If you need a more, shall we say, “English” interpretation of patent claims, without a doctrine of equivalents, perhaps you should head towards London, although in due course Lilly will no doubt be asking the English Court to adopt a more Teutonic approach.

This AdvoKat wonders if Mr Justice Arnold has put the Kat amongst the pigeons with this decision. Is this start of a brave new alternative to the UPC? Is this the start of a new round of forum shopping across Europe?

Mr Justice Arnold
While this might be good news in support of the gradual unification of the approach across Europe, especially of claim construction, will our continental cousins be feeling rather left out, or even snubbed by the English Court? How time-consuming and costly are actions for infringement (or rather declaratory relief in this case) where the Judge sitting in Paris, Dusseldorf, Milan or Madrid knows his own country’s approach to determining the scope of the claims inside out, and no witnesses as to that particular law are required? Why should the English Court cast aside comity considerations, when the Courts of each member state would be perfectly capable at determining what pharmaceuticals can and cannot be released onto their respective national markets?
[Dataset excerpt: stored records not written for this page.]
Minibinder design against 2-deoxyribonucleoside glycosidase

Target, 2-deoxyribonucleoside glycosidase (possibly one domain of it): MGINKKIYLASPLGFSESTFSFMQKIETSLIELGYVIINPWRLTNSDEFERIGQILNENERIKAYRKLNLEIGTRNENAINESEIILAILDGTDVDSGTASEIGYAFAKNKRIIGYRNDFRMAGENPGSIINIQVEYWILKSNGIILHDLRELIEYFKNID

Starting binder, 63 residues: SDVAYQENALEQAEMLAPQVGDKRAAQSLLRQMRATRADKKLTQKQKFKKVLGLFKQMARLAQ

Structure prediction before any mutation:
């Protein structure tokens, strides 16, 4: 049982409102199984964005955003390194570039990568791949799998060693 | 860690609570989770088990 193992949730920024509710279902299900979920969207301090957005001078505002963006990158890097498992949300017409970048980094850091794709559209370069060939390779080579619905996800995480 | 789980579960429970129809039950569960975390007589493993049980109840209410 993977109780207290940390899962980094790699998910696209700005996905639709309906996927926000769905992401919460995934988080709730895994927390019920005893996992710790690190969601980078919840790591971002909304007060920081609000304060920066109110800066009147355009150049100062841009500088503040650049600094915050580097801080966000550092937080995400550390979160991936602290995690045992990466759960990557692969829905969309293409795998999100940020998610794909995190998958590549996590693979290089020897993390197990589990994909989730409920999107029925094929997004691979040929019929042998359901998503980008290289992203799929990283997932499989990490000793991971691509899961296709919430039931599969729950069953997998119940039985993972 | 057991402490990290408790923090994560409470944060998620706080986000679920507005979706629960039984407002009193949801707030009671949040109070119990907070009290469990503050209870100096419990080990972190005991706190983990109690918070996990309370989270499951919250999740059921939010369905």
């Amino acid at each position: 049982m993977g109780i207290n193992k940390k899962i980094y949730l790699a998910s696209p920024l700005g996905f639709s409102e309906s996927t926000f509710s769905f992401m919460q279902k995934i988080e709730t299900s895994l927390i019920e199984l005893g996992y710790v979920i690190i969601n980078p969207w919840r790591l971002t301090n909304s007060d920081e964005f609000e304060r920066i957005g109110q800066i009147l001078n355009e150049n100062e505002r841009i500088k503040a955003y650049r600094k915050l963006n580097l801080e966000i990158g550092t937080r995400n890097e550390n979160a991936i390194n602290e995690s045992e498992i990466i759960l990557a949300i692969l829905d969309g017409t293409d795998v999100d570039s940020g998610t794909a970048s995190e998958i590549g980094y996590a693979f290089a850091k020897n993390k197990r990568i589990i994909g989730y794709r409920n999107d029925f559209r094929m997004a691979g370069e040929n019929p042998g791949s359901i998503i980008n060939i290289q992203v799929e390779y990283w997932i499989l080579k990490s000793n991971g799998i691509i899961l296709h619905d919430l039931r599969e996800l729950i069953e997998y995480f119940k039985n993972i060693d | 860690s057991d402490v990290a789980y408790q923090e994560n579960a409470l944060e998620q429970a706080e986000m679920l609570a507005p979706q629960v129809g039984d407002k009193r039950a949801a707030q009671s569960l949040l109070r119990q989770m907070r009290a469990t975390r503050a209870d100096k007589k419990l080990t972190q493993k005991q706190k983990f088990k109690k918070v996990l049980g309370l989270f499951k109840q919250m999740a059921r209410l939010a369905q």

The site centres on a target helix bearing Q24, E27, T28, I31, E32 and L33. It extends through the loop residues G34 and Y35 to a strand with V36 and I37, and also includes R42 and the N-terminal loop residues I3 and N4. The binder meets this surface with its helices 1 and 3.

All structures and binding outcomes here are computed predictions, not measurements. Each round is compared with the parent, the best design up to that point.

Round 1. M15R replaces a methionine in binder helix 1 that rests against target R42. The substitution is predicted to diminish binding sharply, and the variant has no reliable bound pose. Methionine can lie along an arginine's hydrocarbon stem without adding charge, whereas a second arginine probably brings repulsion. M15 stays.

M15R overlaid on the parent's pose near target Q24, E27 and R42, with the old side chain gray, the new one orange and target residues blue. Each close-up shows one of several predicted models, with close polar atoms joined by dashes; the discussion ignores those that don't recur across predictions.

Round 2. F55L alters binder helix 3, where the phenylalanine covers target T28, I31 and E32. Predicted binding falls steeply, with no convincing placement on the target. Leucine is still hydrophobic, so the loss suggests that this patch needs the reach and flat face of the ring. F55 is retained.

Clearly the facts of this case are a little unusual, in that there will be no challenge to the validity of the patent (Actavis is a party to the EPO opposition to it), and Actavis merely wants declarations of non-infringement. If the alleged infringer is happy to fight its patent wars without national validity challenges, then it appears now that it should come to London if it wants to consolidate. However, it is far from clear whether, for example, the French Courts would decide the jurisdiction case the same way (see the decision of the Paris First Instance Court in Dijkstra v Saier dated 5 November 2003). Is therefore the most cost-effective route to start an opposition before the EPO, and challenge all the designations in one action in London?

Perhaps, ponders this Kat, we could also start to dampen the effect of Article 22(4) and GAT v LuK by developing bilateral recognition of judgments on validity either between parties or at a national level. Will this be the smoothest path to achieve true harmonisation of patent litigation (and avoid the need to trouble the CJEU) without bypassing our fellow member states?

5 comments:

Suleman said...

I don't have any comment on the cross border aspects of the case, but as a spectator to purposive construction developments it would be wonderful for the Court to decided that 'disodium' covers 'dipotassium' and presumably Actavis have a fear it might do.. As a junior I was always told purposive construction does not apply to chemical cases. However, one never knows what clever arguments might achieve.

Tales from Hoffmann said...

Ask not 'does purposive construction apply to chemical cases?' but 'what would the skilled addressee understand the patentee to have meant by the words he has used?'.

Anonymous said...

Well... maybe the best choice would be for Lilly to close their department in the UK and open up somewhere else, where courts are more open to equivalents.

Anonymous said...

The last comment sounds... "I'm gonna make him an offer he can't refuse"

It's no positive to blend different things. Don't you think?

Anonymous said...

The last comment sounds... "I'm gonna make him an offer he can't refuse"

It's no positive to blend different things. Don't you think?